Supplied information>
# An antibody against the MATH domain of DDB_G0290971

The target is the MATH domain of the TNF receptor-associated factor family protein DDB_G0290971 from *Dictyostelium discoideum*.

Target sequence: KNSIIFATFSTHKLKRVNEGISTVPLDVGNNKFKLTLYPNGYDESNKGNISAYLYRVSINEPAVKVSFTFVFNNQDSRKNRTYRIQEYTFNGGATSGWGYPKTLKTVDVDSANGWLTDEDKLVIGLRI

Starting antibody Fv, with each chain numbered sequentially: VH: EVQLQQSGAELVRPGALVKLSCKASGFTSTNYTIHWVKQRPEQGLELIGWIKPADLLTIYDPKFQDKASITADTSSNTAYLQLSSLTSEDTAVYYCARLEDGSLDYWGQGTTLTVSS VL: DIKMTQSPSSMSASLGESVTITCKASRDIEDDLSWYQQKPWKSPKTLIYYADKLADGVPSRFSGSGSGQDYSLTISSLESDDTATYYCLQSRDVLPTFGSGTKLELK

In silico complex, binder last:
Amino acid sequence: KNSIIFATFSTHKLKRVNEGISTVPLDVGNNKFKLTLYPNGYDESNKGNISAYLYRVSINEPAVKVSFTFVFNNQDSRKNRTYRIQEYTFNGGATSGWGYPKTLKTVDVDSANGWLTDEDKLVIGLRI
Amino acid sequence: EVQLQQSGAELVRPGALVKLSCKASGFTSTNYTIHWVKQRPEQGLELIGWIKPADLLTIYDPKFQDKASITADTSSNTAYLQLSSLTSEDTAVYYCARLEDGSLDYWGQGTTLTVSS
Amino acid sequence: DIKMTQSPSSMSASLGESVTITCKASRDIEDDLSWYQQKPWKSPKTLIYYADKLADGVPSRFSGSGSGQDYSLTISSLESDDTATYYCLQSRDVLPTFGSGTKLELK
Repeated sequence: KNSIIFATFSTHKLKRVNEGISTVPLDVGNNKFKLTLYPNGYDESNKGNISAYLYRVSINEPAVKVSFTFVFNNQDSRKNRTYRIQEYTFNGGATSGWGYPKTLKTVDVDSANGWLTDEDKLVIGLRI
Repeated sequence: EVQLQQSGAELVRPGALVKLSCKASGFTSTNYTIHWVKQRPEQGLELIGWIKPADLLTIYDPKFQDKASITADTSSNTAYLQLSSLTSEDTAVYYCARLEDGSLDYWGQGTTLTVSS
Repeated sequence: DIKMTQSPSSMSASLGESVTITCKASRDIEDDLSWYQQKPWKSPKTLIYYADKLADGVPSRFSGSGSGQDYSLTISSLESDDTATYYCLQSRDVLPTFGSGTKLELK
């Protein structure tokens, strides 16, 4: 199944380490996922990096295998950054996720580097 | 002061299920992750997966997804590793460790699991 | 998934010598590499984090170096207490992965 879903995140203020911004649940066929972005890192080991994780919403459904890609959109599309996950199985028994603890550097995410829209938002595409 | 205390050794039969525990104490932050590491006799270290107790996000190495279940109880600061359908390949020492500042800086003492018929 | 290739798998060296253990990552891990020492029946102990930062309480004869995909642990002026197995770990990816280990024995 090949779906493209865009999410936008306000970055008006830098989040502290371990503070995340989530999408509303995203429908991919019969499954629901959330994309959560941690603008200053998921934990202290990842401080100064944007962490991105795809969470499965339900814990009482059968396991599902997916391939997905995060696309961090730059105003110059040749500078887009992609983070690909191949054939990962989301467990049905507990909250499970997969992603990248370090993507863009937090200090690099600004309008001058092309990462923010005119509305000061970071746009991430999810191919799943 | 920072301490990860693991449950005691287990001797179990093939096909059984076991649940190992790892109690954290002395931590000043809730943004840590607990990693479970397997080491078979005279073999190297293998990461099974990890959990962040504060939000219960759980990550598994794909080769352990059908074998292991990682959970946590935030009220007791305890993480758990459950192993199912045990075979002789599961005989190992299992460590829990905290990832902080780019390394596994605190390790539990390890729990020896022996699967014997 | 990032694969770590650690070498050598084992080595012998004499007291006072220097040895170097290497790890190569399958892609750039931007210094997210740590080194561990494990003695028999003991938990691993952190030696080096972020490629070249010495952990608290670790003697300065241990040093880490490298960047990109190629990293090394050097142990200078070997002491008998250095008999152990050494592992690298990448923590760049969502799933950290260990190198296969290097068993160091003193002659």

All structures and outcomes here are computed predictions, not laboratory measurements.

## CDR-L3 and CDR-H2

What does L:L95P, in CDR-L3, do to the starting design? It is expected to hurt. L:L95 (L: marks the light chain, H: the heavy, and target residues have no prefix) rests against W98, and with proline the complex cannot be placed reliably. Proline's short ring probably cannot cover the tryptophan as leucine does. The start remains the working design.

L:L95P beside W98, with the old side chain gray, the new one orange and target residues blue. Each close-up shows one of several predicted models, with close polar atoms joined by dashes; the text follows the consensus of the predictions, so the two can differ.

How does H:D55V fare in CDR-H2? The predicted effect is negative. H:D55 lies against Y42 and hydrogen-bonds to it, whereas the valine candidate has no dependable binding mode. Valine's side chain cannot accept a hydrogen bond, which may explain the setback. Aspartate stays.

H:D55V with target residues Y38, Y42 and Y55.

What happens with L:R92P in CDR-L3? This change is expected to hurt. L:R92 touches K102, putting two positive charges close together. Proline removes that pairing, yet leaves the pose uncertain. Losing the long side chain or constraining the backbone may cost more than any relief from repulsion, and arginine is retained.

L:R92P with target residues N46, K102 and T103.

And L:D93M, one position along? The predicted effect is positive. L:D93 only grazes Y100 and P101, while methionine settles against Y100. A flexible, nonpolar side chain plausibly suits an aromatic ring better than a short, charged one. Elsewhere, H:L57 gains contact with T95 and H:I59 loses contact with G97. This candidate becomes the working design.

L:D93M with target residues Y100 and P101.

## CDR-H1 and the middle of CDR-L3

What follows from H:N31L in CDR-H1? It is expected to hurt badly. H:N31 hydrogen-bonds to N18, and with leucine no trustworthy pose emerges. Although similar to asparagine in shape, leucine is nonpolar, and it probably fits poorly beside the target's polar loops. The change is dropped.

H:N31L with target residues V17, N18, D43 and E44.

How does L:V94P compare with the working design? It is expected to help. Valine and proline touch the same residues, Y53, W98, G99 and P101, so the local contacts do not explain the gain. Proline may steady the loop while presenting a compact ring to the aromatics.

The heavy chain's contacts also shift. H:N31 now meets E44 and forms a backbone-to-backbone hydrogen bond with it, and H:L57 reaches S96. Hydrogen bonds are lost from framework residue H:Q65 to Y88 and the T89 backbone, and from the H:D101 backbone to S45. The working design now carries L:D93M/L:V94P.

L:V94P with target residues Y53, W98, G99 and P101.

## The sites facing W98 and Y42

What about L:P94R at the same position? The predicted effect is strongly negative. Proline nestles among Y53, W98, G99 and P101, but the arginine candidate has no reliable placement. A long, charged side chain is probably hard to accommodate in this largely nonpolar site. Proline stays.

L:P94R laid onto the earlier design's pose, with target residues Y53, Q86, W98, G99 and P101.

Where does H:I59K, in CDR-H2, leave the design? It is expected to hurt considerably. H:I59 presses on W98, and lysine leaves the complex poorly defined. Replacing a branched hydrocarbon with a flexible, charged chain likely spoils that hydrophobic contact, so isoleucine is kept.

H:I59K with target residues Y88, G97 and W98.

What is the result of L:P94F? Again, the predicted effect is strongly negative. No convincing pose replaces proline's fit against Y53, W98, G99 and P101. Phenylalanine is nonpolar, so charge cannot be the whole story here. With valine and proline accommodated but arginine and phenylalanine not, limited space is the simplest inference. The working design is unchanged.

Exercise instructions>
Take from the material every line that holds "MATH".

Result for this exercise>
# An antibody against the MATH domain of DDB_G0290971
The target is the MATH domain of the TNF receptor-associated factor family protein DDB_G0290971 from *Dictyostelium discoideum*.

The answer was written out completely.